Car je pense à cette Amérindienne Kuna des îles San Blas au Panama…

Notre voilier et celui d’une Française avec un chien étaient au mouillage devant une île habitée par des Kunas. Nous étions sur leur territoire. La Française débarquait son Jack Russel pour qu’il se promène. Le Jack Russel, s’il est tout petit, est un chien hyperactif qui apprécie les grands espaces. Autant dire qu’il est aussi adapté au bateau que le Husky à un jardin de Porcaro. Le Jack Russel, ce jour là, a tué la poule d’une Amérindienne. Et l’Amérindienne a réclamé 150 dollars en compensation. Quand la Française a contesté en ironisant « ça fait cher la poule ! », la femme Kuna lui a répliqué : « C’était une poule importante. Elle parlait ». Pour ne pas avoir de problème, la propriétaire du chien a payé, tout en se sentant arnaquée : « Elle se fout de ma gueule ! », grognait-elle. Pour ma part, j’ai toujours pensé que l’Amérindienne était franche et qu’elle avait raison. Sa poule lui parlait. Et aucune pile de billets verts ne pouvait la remplacer.

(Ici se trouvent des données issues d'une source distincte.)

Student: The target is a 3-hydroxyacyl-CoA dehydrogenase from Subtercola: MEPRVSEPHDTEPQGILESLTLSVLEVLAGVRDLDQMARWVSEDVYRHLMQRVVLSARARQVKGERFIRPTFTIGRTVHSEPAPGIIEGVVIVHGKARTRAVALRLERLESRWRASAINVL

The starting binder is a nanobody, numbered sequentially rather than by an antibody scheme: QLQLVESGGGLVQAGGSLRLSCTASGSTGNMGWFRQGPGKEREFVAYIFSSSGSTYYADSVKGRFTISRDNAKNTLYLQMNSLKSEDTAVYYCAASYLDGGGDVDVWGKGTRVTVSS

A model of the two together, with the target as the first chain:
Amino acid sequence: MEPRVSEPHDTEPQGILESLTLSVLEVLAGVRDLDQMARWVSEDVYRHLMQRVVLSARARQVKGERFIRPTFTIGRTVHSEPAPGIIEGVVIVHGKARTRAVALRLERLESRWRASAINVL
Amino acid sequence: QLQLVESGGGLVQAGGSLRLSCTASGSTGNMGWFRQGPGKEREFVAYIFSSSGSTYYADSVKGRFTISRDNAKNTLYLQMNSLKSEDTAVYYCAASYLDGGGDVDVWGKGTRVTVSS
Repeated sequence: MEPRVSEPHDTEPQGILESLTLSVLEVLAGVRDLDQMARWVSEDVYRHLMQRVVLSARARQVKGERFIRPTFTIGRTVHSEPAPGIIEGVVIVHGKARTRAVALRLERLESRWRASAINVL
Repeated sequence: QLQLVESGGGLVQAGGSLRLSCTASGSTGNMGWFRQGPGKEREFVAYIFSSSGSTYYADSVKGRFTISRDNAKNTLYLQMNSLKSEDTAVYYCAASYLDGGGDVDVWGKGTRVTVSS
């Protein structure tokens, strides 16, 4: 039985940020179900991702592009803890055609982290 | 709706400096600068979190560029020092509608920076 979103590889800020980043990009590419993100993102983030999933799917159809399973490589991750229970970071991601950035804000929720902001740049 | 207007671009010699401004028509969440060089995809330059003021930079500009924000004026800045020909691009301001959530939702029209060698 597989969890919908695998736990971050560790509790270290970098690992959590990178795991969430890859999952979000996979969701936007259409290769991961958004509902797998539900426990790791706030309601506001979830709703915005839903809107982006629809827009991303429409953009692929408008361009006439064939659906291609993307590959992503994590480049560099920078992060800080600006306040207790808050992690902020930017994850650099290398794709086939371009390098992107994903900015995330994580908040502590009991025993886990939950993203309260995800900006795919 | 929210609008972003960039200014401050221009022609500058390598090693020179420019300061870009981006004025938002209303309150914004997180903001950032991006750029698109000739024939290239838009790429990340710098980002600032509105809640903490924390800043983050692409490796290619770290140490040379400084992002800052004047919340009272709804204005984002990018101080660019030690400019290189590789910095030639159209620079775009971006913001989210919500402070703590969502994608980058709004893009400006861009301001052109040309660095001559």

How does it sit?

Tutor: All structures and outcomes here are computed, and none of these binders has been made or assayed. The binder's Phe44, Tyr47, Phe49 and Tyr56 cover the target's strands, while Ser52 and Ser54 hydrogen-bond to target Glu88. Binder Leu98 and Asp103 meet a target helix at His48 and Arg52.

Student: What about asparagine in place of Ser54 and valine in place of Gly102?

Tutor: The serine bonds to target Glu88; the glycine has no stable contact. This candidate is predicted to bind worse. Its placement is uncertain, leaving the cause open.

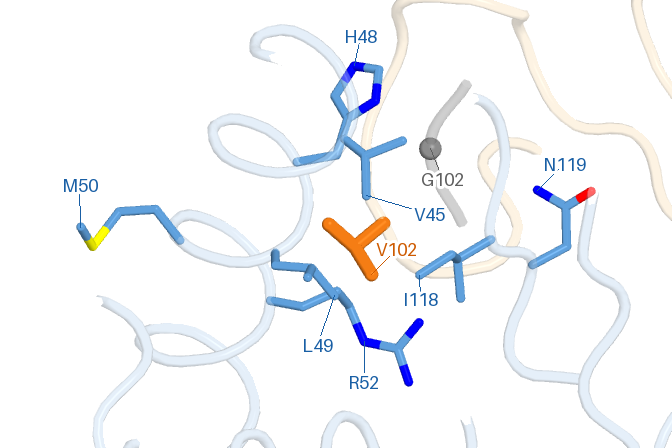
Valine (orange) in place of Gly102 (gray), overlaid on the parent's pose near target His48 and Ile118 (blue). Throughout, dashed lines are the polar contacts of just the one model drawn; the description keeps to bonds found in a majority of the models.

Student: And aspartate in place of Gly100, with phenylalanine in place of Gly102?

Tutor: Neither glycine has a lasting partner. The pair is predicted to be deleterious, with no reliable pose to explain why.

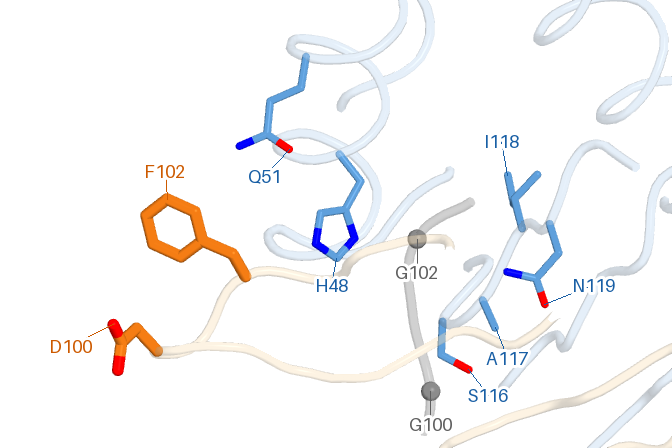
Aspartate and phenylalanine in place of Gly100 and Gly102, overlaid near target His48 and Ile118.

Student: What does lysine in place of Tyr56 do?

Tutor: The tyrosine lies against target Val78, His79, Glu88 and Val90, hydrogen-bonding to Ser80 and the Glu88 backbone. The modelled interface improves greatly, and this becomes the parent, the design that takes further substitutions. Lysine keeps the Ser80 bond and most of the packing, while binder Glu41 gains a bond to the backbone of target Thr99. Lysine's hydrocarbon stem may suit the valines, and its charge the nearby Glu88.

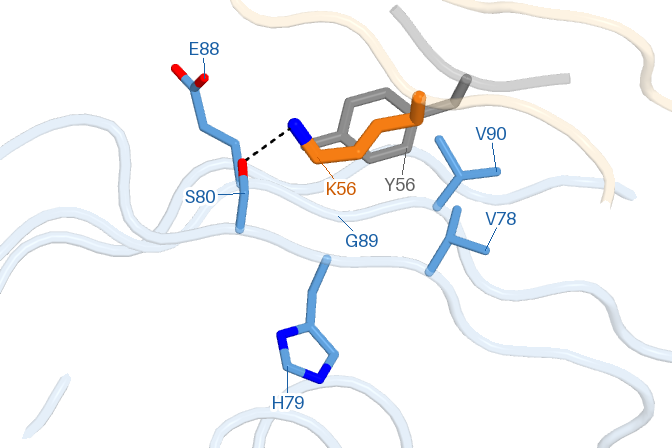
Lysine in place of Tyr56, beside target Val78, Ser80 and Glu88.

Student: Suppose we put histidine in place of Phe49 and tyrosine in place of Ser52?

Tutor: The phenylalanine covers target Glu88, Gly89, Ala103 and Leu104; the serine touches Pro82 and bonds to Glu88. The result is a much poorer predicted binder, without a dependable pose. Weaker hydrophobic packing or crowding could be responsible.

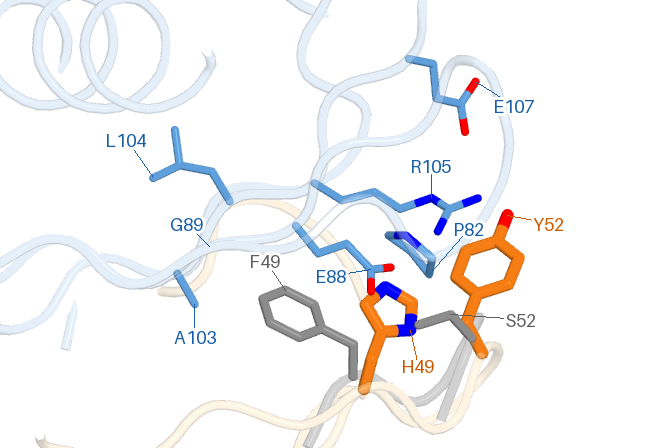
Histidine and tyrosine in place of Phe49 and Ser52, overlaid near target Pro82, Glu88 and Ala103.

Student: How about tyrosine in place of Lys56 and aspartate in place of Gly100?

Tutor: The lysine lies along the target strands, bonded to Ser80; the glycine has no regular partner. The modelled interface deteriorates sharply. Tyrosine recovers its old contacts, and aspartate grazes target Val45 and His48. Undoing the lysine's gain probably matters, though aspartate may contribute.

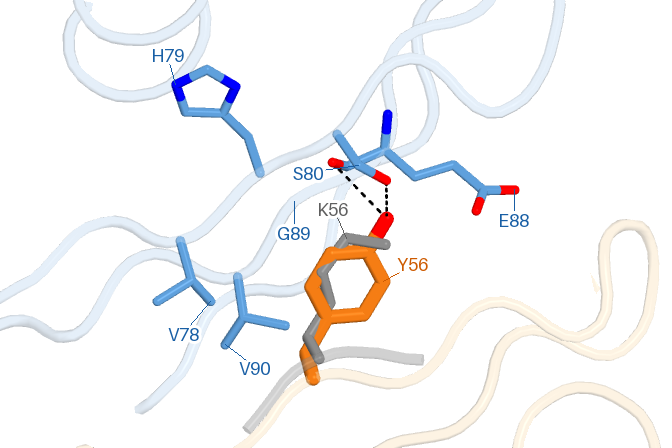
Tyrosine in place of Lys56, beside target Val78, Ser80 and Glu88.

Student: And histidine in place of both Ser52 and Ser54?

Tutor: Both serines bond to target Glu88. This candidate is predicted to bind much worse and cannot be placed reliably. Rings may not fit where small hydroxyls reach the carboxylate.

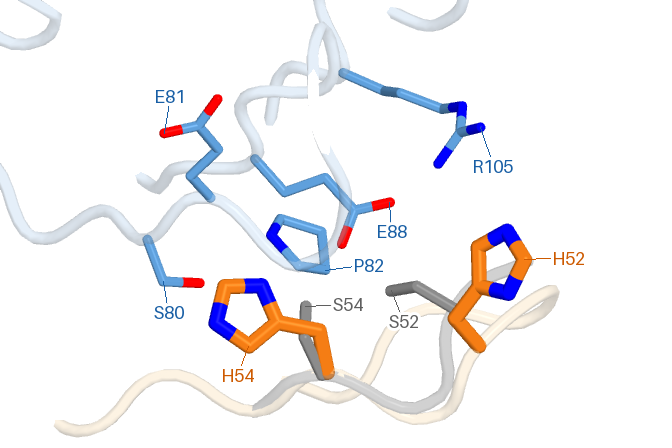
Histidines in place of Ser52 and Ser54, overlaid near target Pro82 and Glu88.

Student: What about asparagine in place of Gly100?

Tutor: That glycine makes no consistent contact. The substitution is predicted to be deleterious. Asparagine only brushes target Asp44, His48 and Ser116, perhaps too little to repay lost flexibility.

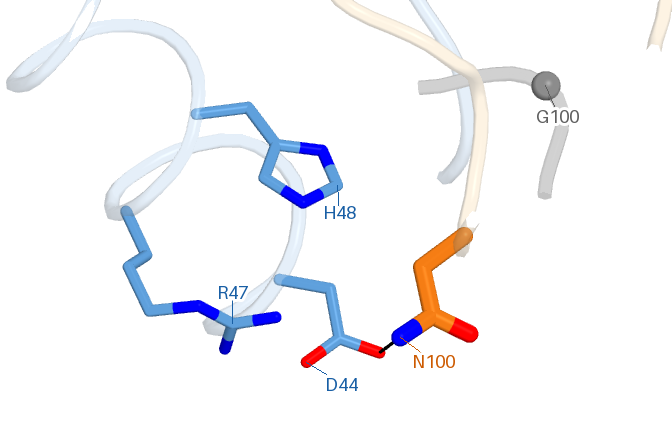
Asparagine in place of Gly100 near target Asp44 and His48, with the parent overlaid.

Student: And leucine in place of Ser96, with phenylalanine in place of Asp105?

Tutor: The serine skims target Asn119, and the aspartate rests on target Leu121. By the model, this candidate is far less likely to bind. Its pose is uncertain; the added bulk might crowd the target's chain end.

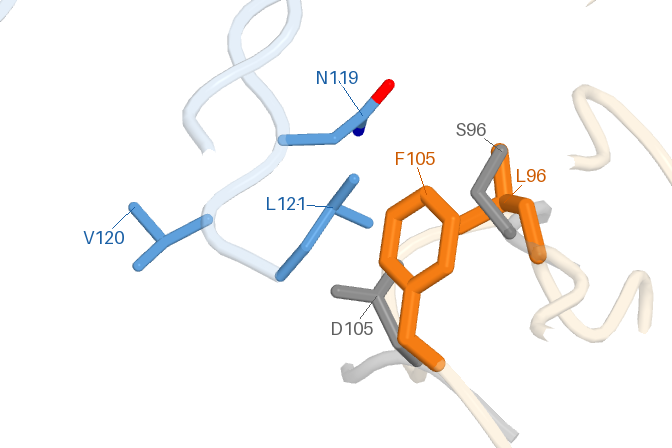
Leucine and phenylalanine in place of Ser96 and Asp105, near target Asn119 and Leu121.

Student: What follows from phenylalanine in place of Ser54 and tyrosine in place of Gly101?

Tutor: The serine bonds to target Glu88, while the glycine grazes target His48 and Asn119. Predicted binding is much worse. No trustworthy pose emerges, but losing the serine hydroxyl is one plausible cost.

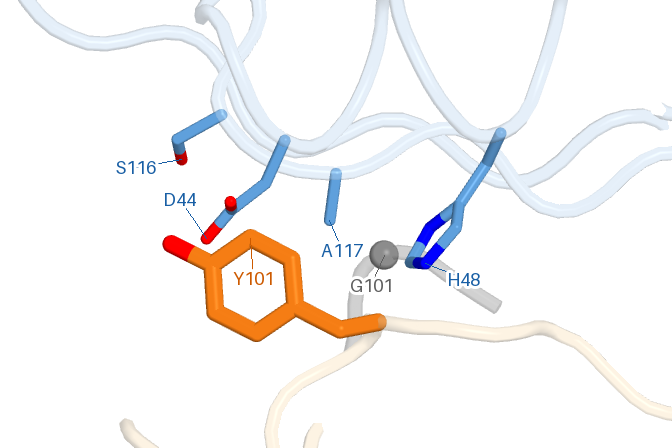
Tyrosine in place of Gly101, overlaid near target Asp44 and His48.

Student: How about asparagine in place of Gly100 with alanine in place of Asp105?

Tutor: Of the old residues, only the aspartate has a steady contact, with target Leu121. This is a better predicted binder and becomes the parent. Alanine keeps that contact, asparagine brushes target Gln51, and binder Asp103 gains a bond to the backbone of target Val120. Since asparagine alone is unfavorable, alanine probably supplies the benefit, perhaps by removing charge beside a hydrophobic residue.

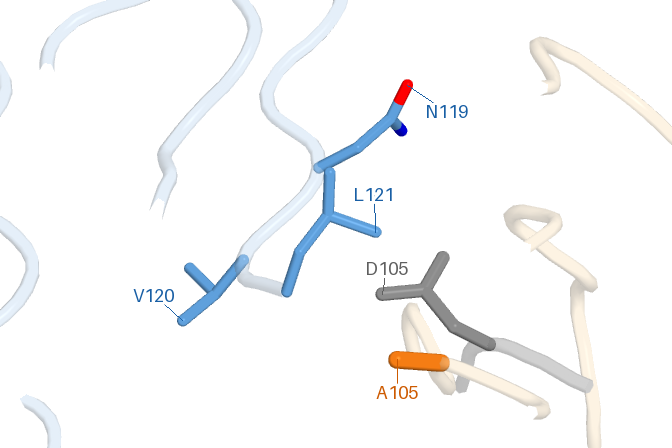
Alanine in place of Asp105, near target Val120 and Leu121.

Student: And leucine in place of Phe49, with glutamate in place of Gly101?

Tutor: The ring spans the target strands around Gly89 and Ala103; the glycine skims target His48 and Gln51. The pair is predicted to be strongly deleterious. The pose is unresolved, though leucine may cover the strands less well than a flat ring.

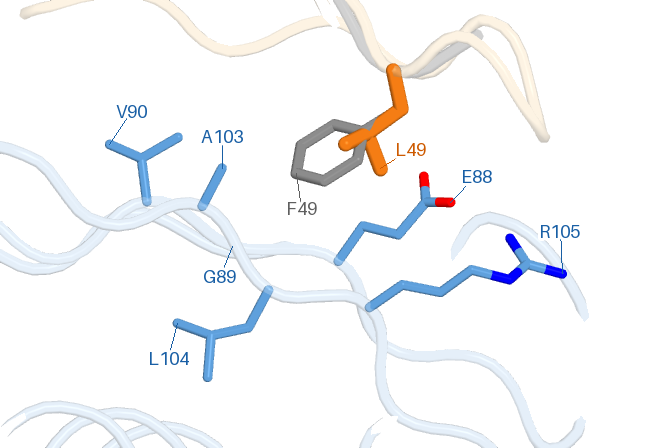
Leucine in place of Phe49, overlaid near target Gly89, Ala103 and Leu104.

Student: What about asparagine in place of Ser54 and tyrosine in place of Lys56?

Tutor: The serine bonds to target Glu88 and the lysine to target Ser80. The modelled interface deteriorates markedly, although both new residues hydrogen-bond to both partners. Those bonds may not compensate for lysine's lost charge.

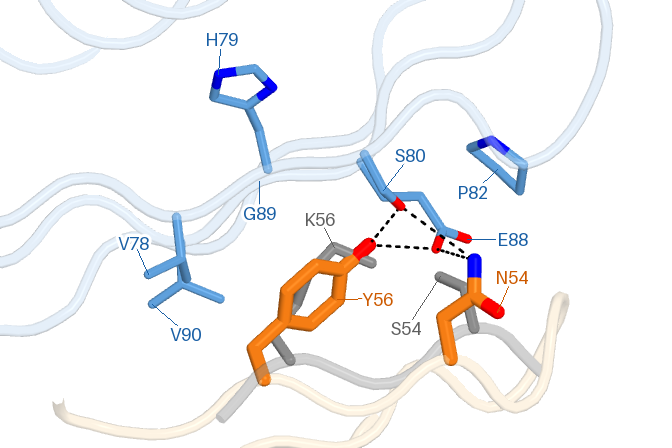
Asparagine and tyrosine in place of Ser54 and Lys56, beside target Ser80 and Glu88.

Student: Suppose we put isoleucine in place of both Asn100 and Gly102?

« Notre gamme de sensibilité à l’égard des animaux est réduite à peau de chagrin : beauté abstraite, figure infantile, compassion morale », écrit le philosophe Baptiste Morizot dans son essai « Manières d’être vivant ». Ce qu’il décrit n’a rien à voir avec la multiplicité riche et nuancée de sensibilités des peuples autochtones. Les animaux peuplent leurs mythes, leurs rêves, leurs imaginaires. Les femmes kunas cousent des tableaux de tissus : les « Molas », inspirés de leurs rêves. Elles préparent quatre de ces Molas avec le plus grand soin pour le jour de leur enterrement. Ces quatre Molas les suivront dans l’autre monde. Les figurines qu’elles y brodent représentent le plus souvent des animaux, ceux qui les accompagneront.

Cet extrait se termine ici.